» What the task asks: Each entry below should be output exactly, apart from its images.

» Extracted records:

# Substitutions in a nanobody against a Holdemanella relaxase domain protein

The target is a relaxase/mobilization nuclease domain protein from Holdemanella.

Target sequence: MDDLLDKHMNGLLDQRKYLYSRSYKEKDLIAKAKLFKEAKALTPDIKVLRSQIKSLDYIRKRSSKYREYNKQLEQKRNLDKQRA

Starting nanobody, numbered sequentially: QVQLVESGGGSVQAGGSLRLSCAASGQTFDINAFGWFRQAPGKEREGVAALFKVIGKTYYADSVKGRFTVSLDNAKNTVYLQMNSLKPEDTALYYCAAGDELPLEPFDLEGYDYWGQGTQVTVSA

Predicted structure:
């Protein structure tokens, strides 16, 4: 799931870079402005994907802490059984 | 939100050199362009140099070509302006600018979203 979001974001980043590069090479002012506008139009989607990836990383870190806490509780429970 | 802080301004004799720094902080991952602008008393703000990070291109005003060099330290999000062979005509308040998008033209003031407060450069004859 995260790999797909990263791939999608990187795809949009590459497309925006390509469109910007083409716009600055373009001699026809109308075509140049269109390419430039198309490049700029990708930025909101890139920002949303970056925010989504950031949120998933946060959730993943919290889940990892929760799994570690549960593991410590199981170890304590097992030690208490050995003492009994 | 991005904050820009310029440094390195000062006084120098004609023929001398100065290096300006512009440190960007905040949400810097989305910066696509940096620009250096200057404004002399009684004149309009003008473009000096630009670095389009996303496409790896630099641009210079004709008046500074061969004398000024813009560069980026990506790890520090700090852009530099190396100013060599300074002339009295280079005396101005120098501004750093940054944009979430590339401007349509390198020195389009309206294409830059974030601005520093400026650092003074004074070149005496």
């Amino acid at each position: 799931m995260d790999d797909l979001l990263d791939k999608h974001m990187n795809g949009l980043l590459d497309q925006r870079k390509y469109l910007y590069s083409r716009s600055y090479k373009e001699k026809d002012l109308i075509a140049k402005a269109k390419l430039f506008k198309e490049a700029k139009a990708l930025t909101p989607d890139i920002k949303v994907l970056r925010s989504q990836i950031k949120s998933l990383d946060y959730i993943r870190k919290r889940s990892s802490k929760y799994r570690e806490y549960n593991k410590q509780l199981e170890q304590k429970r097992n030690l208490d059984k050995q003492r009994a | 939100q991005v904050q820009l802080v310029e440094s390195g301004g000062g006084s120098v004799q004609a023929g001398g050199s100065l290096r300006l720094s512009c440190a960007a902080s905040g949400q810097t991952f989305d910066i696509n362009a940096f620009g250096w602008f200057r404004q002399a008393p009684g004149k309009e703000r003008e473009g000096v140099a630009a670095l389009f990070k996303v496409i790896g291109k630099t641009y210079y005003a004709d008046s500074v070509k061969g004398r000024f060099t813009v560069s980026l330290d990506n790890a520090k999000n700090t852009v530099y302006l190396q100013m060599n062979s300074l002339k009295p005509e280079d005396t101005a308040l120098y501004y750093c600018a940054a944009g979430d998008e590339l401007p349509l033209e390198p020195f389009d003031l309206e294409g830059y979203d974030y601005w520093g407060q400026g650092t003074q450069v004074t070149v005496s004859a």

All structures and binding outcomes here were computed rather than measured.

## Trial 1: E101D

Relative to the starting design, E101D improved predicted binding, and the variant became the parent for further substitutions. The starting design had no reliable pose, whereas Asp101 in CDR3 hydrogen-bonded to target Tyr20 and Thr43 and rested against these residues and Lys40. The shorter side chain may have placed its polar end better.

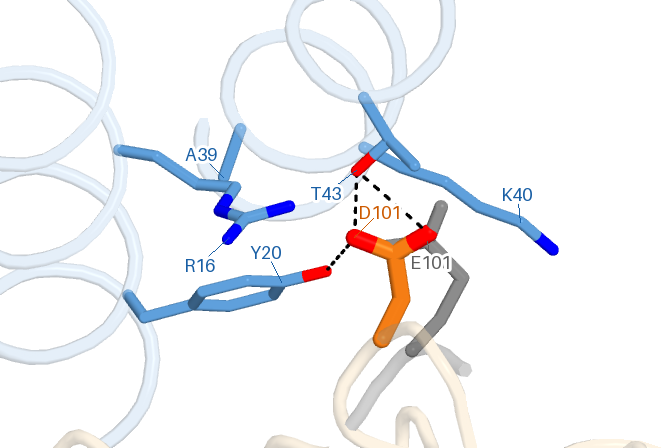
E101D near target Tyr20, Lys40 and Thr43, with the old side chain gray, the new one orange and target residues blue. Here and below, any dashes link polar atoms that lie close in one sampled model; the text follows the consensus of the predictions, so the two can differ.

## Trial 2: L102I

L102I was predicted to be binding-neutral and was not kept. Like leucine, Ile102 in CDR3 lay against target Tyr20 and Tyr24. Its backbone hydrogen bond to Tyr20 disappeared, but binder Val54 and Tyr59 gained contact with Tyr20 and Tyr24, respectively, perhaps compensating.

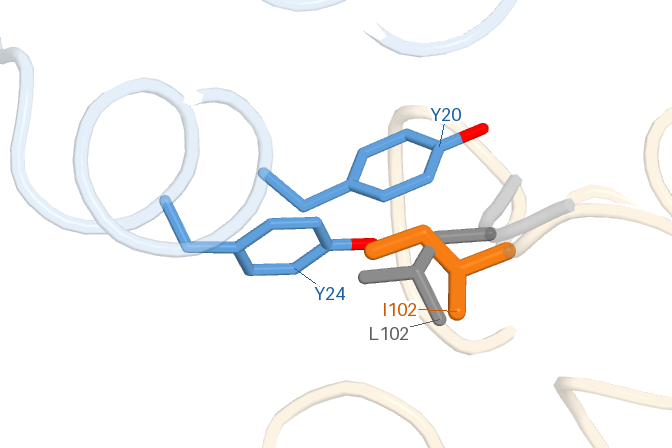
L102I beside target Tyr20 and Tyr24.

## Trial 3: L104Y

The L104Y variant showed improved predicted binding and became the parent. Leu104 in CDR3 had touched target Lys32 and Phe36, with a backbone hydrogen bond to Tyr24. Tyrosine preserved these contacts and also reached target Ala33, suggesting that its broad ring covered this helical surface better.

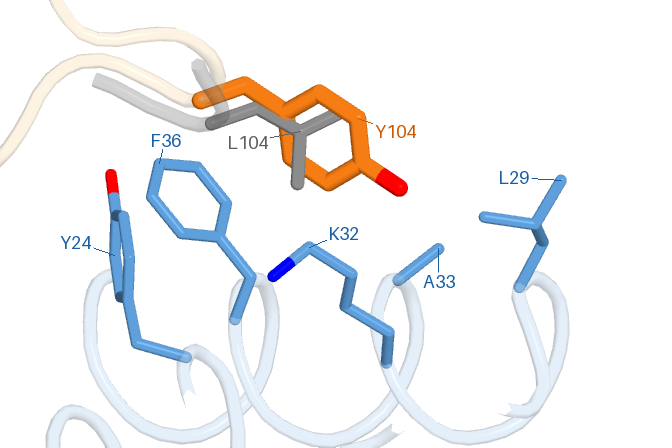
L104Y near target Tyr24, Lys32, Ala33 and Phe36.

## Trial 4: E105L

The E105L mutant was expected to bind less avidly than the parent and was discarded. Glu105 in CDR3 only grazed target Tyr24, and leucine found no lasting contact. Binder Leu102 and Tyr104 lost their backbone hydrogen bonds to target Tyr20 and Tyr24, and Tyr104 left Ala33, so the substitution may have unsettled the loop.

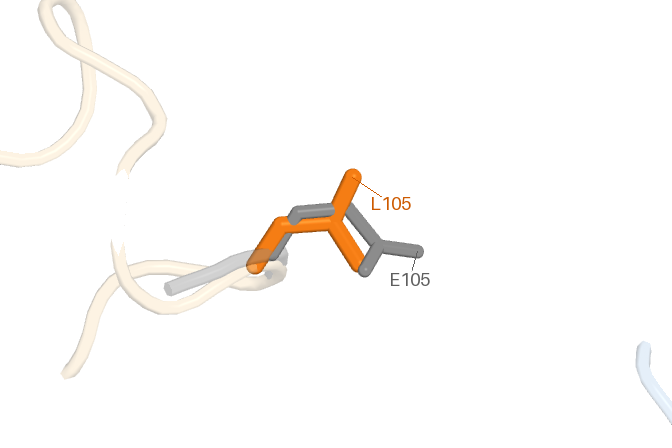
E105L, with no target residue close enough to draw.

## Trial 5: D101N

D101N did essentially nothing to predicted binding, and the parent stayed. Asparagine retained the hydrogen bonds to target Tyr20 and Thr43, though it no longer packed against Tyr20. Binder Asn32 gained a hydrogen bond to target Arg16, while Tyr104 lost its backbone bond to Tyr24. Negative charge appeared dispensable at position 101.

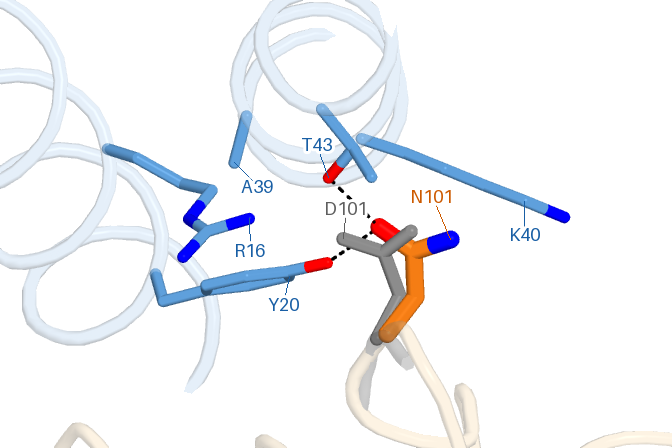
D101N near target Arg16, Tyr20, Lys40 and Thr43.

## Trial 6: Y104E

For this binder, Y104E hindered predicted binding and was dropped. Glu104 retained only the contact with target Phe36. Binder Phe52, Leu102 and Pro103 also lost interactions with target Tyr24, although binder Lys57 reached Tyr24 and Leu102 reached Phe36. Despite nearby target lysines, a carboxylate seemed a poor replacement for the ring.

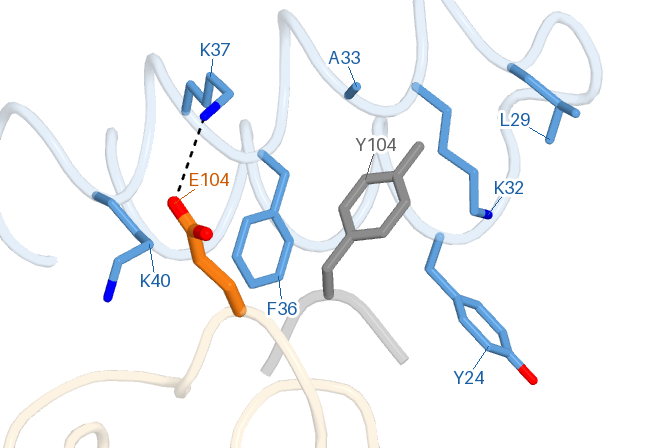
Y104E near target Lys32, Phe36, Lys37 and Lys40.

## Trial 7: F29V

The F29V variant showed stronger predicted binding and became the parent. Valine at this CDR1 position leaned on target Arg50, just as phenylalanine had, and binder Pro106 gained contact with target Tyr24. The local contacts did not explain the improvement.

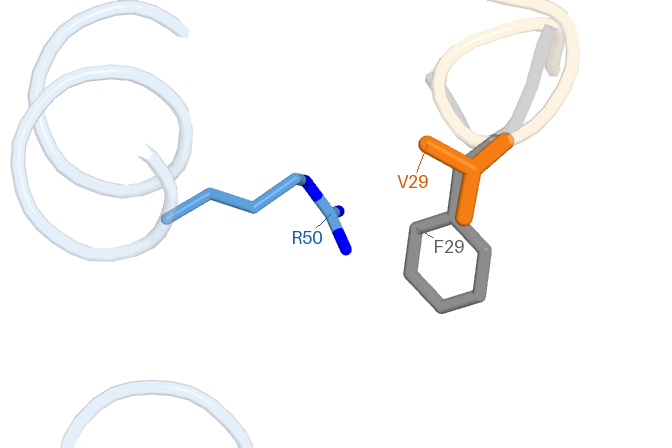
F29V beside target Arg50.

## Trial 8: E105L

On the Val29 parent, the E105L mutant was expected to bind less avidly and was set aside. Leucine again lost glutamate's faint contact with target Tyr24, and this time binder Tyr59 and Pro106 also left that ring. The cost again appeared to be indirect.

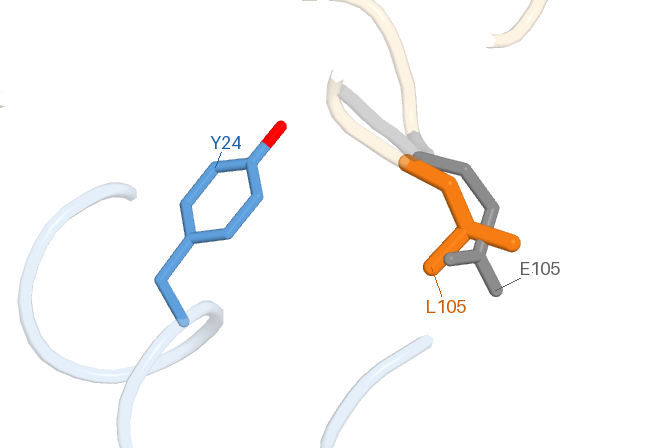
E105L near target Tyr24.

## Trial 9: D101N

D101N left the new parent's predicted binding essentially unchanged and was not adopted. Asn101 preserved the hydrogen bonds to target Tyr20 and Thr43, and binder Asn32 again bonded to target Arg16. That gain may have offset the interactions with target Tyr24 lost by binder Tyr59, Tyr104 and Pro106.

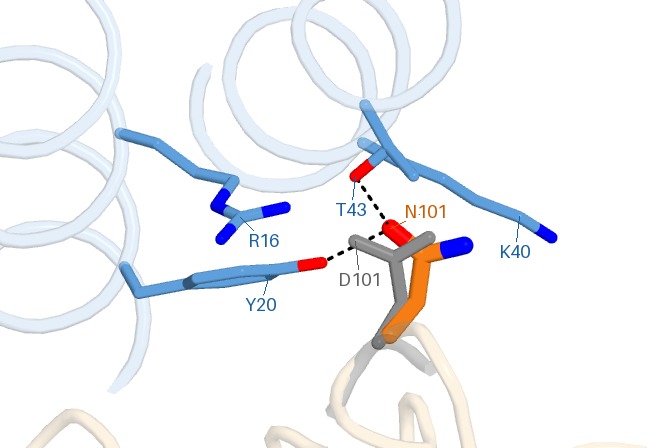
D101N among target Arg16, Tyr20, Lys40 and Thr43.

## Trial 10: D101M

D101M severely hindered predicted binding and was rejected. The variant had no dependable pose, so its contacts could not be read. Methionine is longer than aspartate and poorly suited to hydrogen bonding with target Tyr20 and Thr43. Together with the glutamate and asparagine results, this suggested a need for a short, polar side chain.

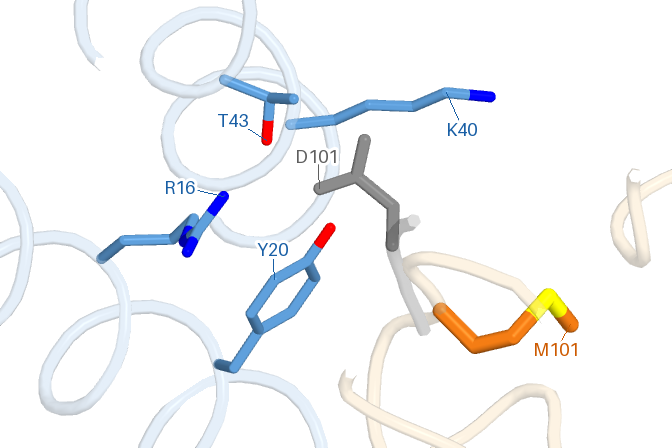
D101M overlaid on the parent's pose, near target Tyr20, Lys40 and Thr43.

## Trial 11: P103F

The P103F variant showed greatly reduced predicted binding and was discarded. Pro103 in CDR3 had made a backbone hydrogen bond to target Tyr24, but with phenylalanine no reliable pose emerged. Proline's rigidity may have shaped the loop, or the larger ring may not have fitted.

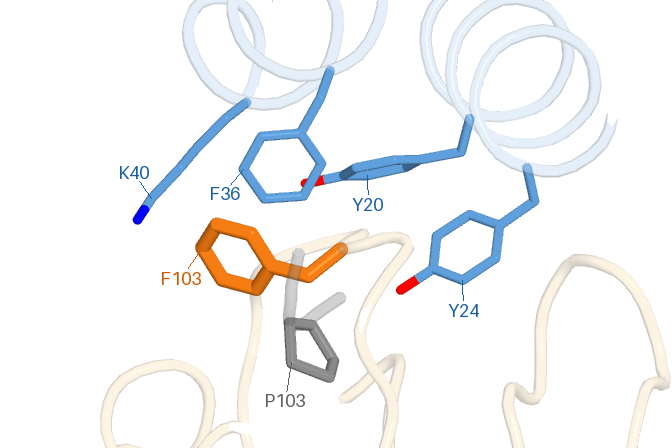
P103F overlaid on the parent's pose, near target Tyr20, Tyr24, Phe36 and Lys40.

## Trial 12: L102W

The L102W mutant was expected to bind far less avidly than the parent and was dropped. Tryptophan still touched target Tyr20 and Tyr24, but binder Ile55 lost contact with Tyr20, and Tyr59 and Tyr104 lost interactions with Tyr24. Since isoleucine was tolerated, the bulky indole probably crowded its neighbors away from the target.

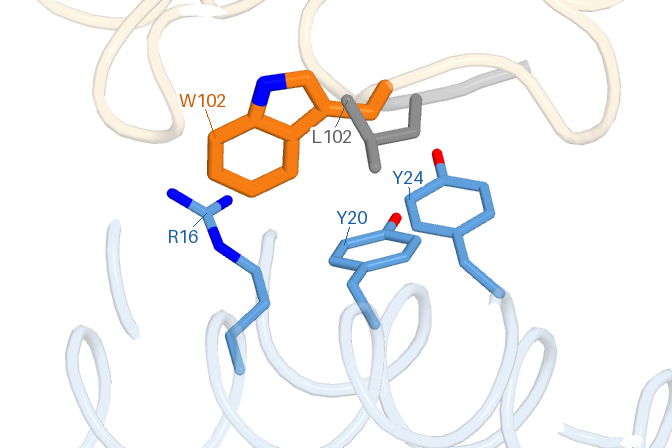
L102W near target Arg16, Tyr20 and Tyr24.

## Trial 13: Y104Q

» Result of this task:
# Substitutions in a nanobody against a Holdemanella relaxase domain protein

The target is a relaxase/mobilization nuclease domain protein from Holdemanella.

Target sequence: MDDLLDKHMNGLLDQRKYLYSRSYKEKDLIAKAKLFKEAKALTPDIKVLRSQIKSLDYIRKRSSKYREYNKQLEQKRNLDKQRA

Starting nanobody, numbered sequentially: QVQLVESGGGSVQAGGSLRLSCAASGQTFDINAFGWFRQAPGKEREGVAALFKVIGKTYYADSVKGRFTVSLDNAKNTVYLQMNSLKPEDTALYYCAAGDELPLEPFDLEGYDYWGQGTQVTVSA

Predicted structure:
């Protein structure tokens, strides 16, 4: 799931870079402005994907802490059984 | 939100050199362009140099070509302006600018979203 979001974001980043590069090479002012506008139009989607990836990383870190806490509780429970 | 802080301004004799720094902080991952602008008393703000990070291109005003060099330290999000062979005509308040998008033209003031407060450069004859 995260790999797909990263791939999608990187795809949009590459497309925006390509469109910007083409716009600055373009001699026809109308075509140049269109390419430039198309490049700029990708930025909101890139920002949303970056925010989504950031949120998933946060959730993943919290889940990892929760799994570690549960593991410590199981170890304590097992030690208490050995003492009994 | 991005904050820009310029440094390195000062006084120098004609023929001398100065290096300006512009440190960007905040949400810097989305910066696509940096620009250096200057404004002399009684004149309009003008473009000096630009670095389009996303496409790896630099641009210079004709008046500074061969004398000024813009560069980026990506790890520090700090852009530099190396100013060599300074002339009295280079005396101005120098501004750093940054944009979430590339401007349509390198020195389009309206294409830059974030601005520093400026650092003074004074070149005496």
């Amino acid at each position: 799931m995260d790999d797909l979001l990263d791939k999608h974001m990187n795809g949009l980043l590459d497309q925006r870079k390509y469109l910007y590069s083409r716009s600055y090479k373009e001699k026809d002012l109308i075509a140049k402005a269109k390419l430039f506008k198309e490049a700029k139009a990708l930025t909101p989607d890139i920002k949303v994907l970056r925010s989504q990836i950031k949120s998933l990383d946060y959730i993943r870190k919290r889940s990892s802490k929760y799994r570690e806490y549960n593991k410590q509780l199981e170890q304590k429970r097992n030690l208490d059984k050995q003492r009994a | 939100q991005v904050q820009l802080v310029e440094s390195g301004g000062g006084s120098v004799q004609a023929g001398g050199s100065l290096r300006l720094s512009c440190a960007a902080s905040g949400q810097t991952f989305d910066i696509n362009a940096f620009g250096w602008f200057r404004q002399a008393p009684g004149k309009e703000r003008e473009g000096v140099a630009a670095l389009f990070k996303v496409i790896g291109k630099t641009y210079y005003a004709d008046s500074v070509k061969g004398r000024f060099t813009v560069s980026l330290d990506n790890a520090k999000n700090t852009v530099y302006l190396q100013m060599n062979s300074l002339k009295p005509e280079d005396t101005a308040l120098y501004y750093c600018a940054a944009g979430d998008e590339l401007p349509l033209e390198p020195f389009d003031l309206e294409g830059y979203d974030y601005w520093g407060q400026g650092t003074q450069v004074t070149v005496s004859a």

All structures and binding outcomes here were computed rather than measured.

## Trial 1: E101D

Relative to the starting design, E101D improved predicted binding, and the variant became the parent for further substitutions. The starting design had no reliable pose, whereas Asp101 in CDR3 hydrogen-bonded to target Tyr20 and Thr43 and rested against these residues and Lys40. The shorter side chain may have placed its polar end better.

E101D near target Tyr20, Lys40 and Thr43, with the old side chain gray, the new one orange and target residues blue. Here and below, any dashes link polar atoms that lie close in one sampled model; the text follows the consensus of the predictions, so the two can differ.

## Trial 2: L102I

L102I was predicted to be binding-neutral and was not kept. Like leucine, Ile102 in CDR3 lay against target Tyr20 and Tyr24. Its backbone hydrogen bond to Tyr20 disappeared, but binder Val54 and Tyr59 gained contact with Tyr20 and Tyr24, respectively, perhaps compensating.

L102I beside target Tyr20 and Tyr24.

## Trial 3: L104Y

The L104Y variant showed improved predicted binding and became the parent. Leu104 in CDR3 had touched target Lys32 and Phe36, with a backbone hydrogen bond to Tyr24. Tyrosine preserved these contacts and also reached target Ala33, suggesting that its broad ring covered this helical surface better.

L104Y near target Tyr24, Lys32, Ala33 and Phe36.

## Trial 4: E105L

The E105L mutant was expected to bind less avidly than the parent and was discarded. Glu105 in CDR3 only grazed target Tyr24, and leucine found no lasting contact. Binder Leu102 and Tyr104 lost their backbone hydrogen bonds to target Tyr20 and Tyr24, and Tyr104 left Ala33, so the substitution may have unsettled the loop.

E105L, with no target residue close enough to draw.

## Trial 5: D101N

D101N did essentially nothing to predicted binding, and the parent stayed. Asparagine retained the hydrogen bonds to target Tyr20 and Thr43, though it no longer packed against Tyr20. Binder Asn32 gained a hydrogen bond to target Arg16, while Tyr104 lost its backbone bond to Tyr24. Negative charge appeared dispensable at position 101.

D101N near target Arg16, Tyr20, Lys40 and Thr43.

## Trial 6: Y104E

For this binder, Y104E hindered predicted binding and was dropped. Glu104 retained only the contact with target Phe36. Binder Phe52, Leu102 and Pro103 also lost interactions with target Tyr24, although binder Lys57 reached Tyr24 and Leu102 reached Phe36. Despite nearby target lysines, a carboxylate seemed a poor replacement for the ring.

Y104E near target Lys32, Phe36, Lys37 and Lys40.

## Trial 7: F29V

The F29V variant showed stronger predicted binding and became the parent. Valine at this CDR1 position leaned on target Arg50, just as phenylalanine had, and binder Pro106 gained contact with target Tyr24. The local contacts did not explain the improvement.

F29V beside target Arg50.

## Trial 8: E105L

On the Val29 parent, the E105L mutant was expected to bind less avidly and was set aside. Leucine again lost glutamate's faint contact with target Tyr24, and this time binder Tyr59 and Pro106 also left that ring. The cost again appeared to be indirect.

E105L near target Tyr24.

## Trial 9: D101N

D101N left the new parent's predicted binding essentially unchanged and was not adopted. Asn101 preserved the hydrogen bonds to target Tyr20 and Thr43, and binder Asn32 again bonded to target Arg16. That gain may have offset the interactions with target Tyr24 lost by binder Tyr59, Tyr104 and Pro106.

D101N among target Arg16, Tyr20, Lys40 and Thr43.

## Trial 10: D101M

D101M severely hindered predicted binding and was rejected. The variant had no dependable pose, so its contacts could not be read. Methionine is longer than aspartate and poorly suited to hydrogen bonding with target Tyr20 and Thr43. Together with the glutamate and asparagine results, this suggested a need for a short, polar side chain.

D101M overlaid on the parent's pose, near target Tyr20, Lys40 and Thr43.

## Trial 11: P103F

The P103F variant showed greatly reduced predicted binding and was discarded. Pro103 in CDR3 had made a backbone hydrogen bond to target Tyr24, but with phenylalanine no reliable pose emerged. Proline's rigidity may have shaped the loop, or the larger ring may not have fitted.

P103F overlaid on the parent's pose, near target Tyr20, Tyr24, Phe36 and Lys40.

## Trial 12: L102W

The L102W mutant was expected to bind far less avidly than the parent and was dropped. Tryptophan still touched target Tyr20 and Tyr24, but binder Ile55 lost contact with Tyr20, and Tyr59 and Tyr104 lost interactions with Tyr24. Since isoleucine was tolerated, the bulky indole probably crowded its neighbors away from the target.

L102W near target Arg16, Tyr20 and Tyr24.

## Trial 13: Y104Q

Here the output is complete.